▸ What to do:
Among the entries below, find the lines with the word "starting" and copy them.

——

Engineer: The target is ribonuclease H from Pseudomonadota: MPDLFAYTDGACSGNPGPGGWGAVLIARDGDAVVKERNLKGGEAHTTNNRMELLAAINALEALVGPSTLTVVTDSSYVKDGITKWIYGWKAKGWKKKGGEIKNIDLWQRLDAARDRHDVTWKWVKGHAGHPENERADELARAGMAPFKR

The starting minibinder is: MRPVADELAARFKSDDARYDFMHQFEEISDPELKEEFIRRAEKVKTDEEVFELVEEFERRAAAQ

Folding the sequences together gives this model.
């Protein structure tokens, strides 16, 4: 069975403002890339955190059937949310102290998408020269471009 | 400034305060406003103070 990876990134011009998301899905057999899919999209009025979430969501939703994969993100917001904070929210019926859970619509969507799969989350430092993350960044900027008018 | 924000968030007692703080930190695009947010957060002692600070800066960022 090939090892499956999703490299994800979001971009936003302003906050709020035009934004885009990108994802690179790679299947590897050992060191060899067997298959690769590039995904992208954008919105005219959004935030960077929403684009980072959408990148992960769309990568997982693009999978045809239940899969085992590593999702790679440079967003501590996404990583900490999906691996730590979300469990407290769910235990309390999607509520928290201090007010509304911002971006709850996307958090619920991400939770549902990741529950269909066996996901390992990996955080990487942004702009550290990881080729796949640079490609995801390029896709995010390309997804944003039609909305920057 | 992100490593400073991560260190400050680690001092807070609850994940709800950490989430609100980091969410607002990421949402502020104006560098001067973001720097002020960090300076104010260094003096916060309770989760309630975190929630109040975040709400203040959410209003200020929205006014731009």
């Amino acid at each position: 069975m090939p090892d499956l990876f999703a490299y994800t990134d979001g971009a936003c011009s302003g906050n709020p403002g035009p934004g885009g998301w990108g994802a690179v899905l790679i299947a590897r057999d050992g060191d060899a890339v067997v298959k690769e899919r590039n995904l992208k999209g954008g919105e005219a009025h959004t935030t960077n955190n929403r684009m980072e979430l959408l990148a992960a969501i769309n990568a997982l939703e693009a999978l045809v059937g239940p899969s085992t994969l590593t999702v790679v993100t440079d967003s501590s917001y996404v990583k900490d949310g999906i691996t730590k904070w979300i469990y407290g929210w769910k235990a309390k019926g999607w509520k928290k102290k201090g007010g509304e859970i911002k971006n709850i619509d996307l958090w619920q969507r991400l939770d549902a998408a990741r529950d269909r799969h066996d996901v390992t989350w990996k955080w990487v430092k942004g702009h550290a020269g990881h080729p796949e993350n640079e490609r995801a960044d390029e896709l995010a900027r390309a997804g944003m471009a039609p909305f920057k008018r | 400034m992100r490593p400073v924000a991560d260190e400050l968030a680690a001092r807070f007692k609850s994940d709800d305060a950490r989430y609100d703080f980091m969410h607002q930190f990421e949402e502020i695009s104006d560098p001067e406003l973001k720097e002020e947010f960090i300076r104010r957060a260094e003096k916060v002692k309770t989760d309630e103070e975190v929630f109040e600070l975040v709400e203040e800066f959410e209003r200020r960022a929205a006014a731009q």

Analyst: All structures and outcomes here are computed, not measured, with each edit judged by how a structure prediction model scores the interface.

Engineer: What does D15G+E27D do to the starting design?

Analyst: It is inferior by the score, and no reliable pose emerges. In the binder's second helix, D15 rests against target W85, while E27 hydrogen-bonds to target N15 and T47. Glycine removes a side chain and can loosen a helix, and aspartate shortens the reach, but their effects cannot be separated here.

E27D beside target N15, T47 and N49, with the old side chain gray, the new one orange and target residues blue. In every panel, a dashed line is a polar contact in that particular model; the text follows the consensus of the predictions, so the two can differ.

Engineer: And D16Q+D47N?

——

▸ Reply to the task:
The starting minibinder is: MRPVADELAARFKSDDARYDFMHQFEEISDPELKEEFIRRAEKVKTDEEVFELVEEFERRAAAQ
Engineer: What does D15G+E27D do to the starting design?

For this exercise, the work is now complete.